Think of 砸 (zá) as the Chinese equivalent of a cartoon 'THWACK!' — it’s not just 'to break'; it’s the visceral, noisy, often reckless act of bringing something heavy down *onto* something else with force: a hammer on glass, a rock on a phone, a fist on a table. Unlike the neutral 'break' (打破 dǎ pò), 砸 implies agency, impact, and usually destruction — and it almost always involves downward motion, like gravity joining the assault.

Grammatically, 砸 is wonderfully flexible: it can be transitive ('He smashed the vase'), intransitive ('The vase smashed'), or even causative in colloquial speech ('Don’t smash your hopes!'). It also appears in vivid idioms like 砸锅卖铁 (zá guō mài tiě — 'smash the wok and sell the iron', meaning to go all-in, no matter the cost). Learners often mistakenly use it for gentle breaking (e.g., 'the cup broke' → better: 杯子碎了 bēi zi suì le), or confuse it with passive verbs — but 砸 is always *active*, intentional, and physical.

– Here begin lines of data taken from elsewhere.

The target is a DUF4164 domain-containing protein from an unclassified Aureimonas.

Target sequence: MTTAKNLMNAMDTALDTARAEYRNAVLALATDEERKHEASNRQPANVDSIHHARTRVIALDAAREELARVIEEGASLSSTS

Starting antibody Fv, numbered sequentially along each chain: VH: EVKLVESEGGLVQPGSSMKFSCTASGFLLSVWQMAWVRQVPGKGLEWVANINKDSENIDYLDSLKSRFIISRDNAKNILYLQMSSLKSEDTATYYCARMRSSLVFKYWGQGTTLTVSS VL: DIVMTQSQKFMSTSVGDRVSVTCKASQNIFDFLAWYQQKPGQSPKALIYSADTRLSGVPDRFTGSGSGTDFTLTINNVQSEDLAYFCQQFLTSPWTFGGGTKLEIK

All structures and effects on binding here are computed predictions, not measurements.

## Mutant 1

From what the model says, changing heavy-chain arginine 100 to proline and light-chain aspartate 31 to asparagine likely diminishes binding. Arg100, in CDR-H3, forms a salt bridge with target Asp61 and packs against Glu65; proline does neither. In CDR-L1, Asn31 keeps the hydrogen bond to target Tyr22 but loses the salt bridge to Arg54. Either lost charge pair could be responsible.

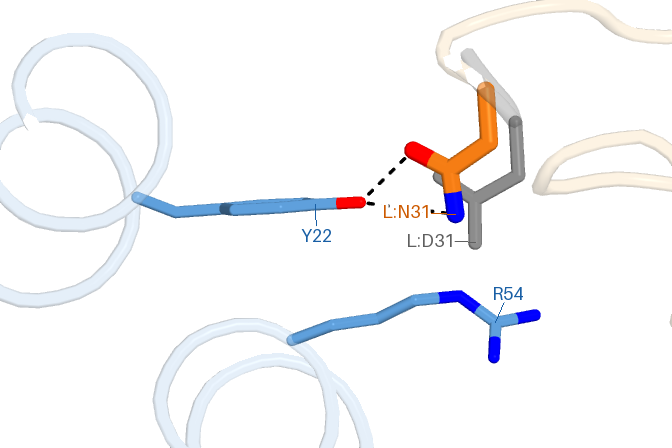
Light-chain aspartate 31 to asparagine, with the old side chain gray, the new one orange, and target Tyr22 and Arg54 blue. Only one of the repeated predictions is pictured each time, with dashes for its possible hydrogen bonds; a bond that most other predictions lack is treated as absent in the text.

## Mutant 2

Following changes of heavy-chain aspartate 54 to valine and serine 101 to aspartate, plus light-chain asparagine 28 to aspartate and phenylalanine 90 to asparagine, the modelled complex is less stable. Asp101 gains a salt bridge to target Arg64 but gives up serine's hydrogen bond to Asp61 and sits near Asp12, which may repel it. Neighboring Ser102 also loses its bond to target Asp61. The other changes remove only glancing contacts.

Culturally, 砸 carries a gritty, working-class energy — you’ll hear it in factory slang, street banter, and political satire (e.g., 砸烂旧世界 zá làn jiù shì jiè — 'smash the old world'). A classic pitfall? Using it for abstract 'breaking' like 'break a promise' (that’s 违背 wéi bèi) — doing so makes you sound like you’re threatening to hurl a boulder at someone’s vow.

💬 Example Sentences

Common Compounds

💡 Memory Tip

Imagine a ZAP of lightning (zá!) striking a STONE (石) — 10 strokes = 10 thunderclaps as it SMASHES down!